Introduction to Client Server Networks

Servers and clients are the building blocks of computer networks

Client-server networking grew in popularity during the 1990s as personal computers became the alternative to mainframe computers. Client-server networking refers to a computer networking model that uses both client hardware devices and servers, each with specific functions.

The client-server model can be used on the internet as well as on a local area network (LAN). Examples of client-server systems on the internet include web browsers and web servers, FTP clients and servers, and the DNS.

Client and Server Hardware

Client devices are typically PCs with network software applications installed that request and receive information over the network. In addition, mobile devices function as clients.

Servers store files and databases, including complex applications and websites. Servers typically feature higher-powered central processors, more memory, and larger disk drives than client devices.

Client-Server Applications

The client-server model organizes network traffic using a client application and client devices. Network clients send messages to a server to make requests of it. Servers respond to clients by acting on each request and returning the results. One server supports many clients, and multiple servers can be networked together in a server pool to handle increased processing loads as the number of clients grows.

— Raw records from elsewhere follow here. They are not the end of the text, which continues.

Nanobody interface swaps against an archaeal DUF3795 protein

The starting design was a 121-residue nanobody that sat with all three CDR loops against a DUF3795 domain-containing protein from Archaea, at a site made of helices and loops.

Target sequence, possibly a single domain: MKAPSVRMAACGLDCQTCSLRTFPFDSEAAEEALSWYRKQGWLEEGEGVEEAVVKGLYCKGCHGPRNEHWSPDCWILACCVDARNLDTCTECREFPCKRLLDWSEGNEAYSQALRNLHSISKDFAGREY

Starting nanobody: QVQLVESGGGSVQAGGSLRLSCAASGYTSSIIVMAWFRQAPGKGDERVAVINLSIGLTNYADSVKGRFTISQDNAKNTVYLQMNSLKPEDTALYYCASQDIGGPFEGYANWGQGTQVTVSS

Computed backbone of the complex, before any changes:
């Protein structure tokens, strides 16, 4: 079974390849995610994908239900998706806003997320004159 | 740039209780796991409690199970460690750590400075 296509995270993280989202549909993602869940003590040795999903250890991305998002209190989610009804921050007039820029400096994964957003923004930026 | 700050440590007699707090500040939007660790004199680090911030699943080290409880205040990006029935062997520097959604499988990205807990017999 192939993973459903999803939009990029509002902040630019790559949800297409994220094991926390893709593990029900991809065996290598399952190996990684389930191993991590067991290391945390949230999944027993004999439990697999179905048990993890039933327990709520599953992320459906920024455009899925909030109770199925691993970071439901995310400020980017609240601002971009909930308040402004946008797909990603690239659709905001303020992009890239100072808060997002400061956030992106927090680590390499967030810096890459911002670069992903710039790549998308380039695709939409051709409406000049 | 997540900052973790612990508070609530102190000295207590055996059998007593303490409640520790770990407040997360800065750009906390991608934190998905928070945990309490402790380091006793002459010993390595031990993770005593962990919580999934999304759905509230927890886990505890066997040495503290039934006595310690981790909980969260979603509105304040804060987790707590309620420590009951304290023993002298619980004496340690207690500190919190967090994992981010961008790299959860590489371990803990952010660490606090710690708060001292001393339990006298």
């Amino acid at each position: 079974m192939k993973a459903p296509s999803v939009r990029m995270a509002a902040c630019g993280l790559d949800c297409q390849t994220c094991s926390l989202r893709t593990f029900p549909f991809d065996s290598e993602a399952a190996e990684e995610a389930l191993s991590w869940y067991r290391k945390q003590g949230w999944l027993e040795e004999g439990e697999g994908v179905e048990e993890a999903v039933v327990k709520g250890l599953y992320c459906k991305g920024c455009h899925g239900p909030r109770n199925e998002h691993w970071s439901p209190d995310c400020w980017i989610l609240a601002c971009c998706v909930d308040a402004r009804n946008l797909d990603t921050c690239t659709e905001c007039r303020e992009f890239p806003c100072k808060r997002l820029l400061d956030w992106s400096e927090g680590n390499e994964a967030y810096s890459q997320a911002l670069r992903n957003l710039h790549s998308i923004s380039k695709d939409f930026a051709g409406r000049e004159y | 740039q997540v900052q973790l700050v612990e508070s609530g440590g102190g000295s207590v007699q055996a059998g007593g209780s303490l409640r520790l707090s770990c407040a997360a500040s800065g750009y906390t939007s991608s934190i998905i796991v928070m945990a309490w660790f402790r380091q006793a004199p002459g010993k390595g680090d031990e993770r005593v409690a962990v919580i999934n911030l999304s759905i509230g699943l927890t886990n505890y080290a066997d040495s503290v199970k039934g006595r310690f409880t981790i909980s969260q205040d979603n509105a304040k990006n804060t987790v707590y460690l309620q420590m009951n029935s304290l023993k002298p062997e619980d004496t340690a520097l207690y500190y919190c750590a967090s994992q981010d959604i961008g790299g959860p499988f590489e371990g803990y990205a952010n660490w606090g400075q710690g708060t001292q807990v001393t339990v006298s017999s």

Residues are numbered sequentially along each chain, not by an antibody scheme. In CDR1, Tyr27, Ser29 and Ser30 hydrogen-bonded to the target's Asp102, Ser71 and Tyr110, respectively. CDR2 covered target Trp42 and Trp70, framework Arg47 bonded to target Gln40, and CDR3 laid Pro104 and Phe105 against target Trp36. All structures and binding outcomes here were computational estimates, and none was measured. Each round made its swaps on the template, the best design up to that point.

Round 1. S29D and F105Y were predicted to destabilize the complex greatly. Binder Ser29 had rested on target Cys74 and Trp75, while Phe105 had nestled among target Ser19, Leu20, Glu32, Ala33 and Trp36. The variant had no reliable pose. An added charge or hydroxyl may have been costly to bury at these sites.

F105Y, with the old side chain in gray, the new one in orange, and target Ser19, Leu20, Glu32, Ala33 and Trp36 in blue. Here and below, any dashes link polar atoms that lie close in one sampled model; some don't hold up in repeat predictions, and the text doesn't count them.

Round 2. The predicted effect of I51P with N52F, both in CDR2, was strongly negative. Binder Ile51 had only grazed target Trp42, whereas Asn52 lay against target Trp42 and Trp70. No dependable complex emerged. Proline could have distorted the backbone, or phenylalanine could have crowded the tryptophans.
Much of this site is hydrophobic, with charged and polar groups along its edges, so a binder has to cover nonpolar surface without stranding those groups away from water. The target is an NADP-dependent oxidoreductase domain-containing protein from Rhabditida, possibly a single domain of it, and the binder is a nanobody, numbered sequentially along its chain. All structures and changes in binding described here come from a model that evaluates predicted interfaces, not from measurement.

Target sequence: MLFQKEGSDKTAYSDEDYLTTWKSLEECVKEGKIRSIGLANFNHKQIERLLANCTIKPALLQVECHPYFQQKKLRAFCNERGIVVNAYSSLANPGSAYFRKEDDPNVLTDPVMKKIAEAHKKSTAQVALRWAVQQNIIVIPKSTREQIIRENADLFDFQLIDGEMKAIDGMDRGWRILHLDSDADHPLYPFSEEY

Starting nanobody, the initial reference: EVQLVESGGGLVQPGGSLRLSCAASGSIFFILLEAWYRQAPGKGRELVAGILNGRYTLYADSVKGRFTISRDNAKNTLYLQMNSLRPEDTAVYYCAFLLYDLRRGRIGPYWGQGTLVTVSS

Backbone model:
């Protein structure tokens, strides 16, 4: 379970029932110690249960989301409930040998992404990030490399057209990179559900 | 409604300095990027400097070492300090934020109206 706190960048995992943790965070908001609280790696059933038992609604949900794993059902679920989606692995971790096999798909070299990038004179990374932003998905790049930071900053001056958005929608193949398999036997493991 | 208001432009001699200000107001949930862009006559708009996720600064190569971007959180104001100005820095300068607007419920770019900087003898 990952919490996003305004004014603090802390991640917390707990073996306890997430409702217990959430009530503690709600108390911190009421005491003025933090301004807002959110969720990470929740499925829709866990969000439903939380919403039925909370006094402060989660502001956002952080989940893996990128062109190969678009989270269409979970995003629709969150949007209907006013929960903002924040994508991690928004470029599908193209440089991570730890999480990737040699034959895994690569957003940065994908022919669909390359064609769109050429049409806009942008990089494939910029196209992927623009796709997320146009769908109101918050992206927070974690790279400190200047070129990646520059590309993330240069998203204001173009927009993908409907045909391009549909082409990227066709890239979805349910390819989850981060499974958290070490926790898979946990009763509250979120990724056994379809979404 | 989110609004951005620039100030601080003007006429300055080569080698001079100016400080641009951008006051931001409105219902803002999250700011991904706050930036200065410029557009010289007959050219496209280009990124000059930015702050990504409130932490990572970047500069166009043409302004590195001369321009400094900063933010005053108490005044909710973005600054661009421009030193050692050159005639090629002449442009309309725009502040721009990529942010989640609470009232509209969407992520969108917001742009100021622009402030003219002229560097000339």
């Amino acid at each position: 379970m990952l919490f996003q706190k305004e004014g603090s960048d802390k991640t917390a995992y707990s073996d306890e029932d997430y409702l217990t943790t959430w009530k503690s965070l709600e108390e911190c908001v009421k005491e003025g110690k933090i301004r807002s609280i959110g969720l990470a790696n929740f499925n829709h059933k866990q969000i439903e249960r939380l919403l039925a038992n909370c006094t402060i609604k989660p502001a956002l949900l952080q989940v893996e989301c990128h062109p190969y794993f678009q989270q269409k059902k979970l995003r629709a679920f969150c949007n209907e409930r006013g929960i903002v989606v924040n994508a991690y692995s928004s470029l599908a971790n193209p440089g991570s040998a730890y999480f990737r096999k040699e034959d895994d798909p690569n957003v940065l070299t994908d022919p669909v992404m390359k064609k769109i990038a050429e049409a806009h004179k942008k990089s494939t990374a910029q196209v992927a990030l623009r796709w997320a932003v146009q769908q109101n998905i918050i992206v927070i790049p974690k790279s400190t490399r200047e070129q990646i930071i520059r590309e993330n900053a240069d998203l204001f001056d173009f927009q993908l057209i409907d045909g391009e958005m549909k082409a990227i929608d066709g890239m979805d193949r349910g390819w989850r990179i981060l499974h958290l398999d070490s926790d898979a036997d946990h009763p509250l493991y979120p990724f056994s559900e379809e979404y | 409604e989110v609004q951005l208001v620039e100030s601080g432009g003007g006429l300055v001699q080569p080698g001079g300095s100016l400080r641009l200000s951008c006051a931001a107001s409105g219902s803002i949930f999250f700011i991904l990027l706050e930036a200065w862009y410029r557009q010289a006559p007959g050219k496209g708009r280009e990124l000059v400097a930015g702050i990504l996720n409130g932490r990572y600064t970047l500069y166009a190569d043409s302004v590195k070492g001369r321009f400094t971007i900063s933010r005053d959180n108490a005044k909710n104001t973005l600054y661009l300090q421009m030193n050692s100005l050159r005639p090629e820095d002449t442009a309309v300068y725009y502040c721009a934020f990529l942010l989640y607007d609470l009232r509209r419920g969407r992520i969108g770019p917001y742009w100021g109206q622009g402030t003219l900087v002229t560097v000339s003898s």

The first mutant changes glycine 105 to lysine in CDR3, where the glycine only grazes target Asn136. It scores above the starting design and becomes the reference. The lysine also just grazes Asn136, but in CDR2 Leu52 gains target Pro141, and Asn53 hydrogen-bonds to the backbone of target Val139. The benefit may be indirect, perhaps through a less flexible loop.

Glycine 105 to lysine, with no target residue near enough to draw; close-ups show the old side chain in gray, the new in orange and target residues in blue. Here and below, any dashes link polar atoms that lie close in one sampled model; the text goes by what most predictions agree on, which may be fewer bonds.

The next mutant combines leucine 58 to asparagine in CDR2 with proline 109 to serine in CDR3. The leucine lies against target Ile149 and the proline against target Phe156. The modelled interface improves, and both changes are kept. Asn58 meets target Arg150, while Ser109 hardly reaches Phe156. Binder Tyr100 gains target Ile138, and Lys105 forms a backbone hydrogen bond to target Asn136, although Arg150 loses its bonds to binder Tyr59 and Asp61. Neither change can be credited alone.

A client computer and a server computer are two separate units of hardware, each customized for a designed purpose. For example, a web client works best with a large screen display, while a web server doesn't need a display and can be located anywhere in the world.

In some cases, however, a device can function as a client and a server for the same application. Additionally, a device that is a server for one application can simultaneously act as a client to other servers for different applications.

Some of the most popular applications on the internet follow the client-server model, including email, FTP, and web services. Each of these clients features a graphic or text-based user interface and a client application that connects the client to the server. In the case of email and FTP, users enter a computer name (or an IP address) into the interface to set up a connection to the server.

Local Client-Server Networks

Many home networks use client-server systems on a small scale. Broadband routers, for example, contain DHCP servers that provide IP addresses to the home computers, the DHCP clients. Other types of network servers found in a home include print servers and backup servers.

Advantages of the Client-Server Model

The client-server model of networking was initially developed to share access to database applications with many users. Compared to the mainframe model, client-server networking has better flexibility because connections can be made on-demand and as needed rather than being fixed.

The client-server model supports modular applications that can make the job of creating software easier. In the two-tier and three-tier types of client-server systems, software applications are separated into modular components, and each component is installed on clients or servers specialized for that subsystem.

Client-Server vs. Peer-to-Peer

Client-server networking is one approach to managing network applications. The primary alternative to client-server networking, peer-to-peer networking, treats all devices as having equivalent capability rather than specialized client or server roles.

Compared to client-server networks, peer-to-peer networks offer advantages such as flexibility in expanding the network to handle a large number of clients. Client-server networks offer advantages over peer-to-peer networks such as the ability to manage applications and data in a centralized location.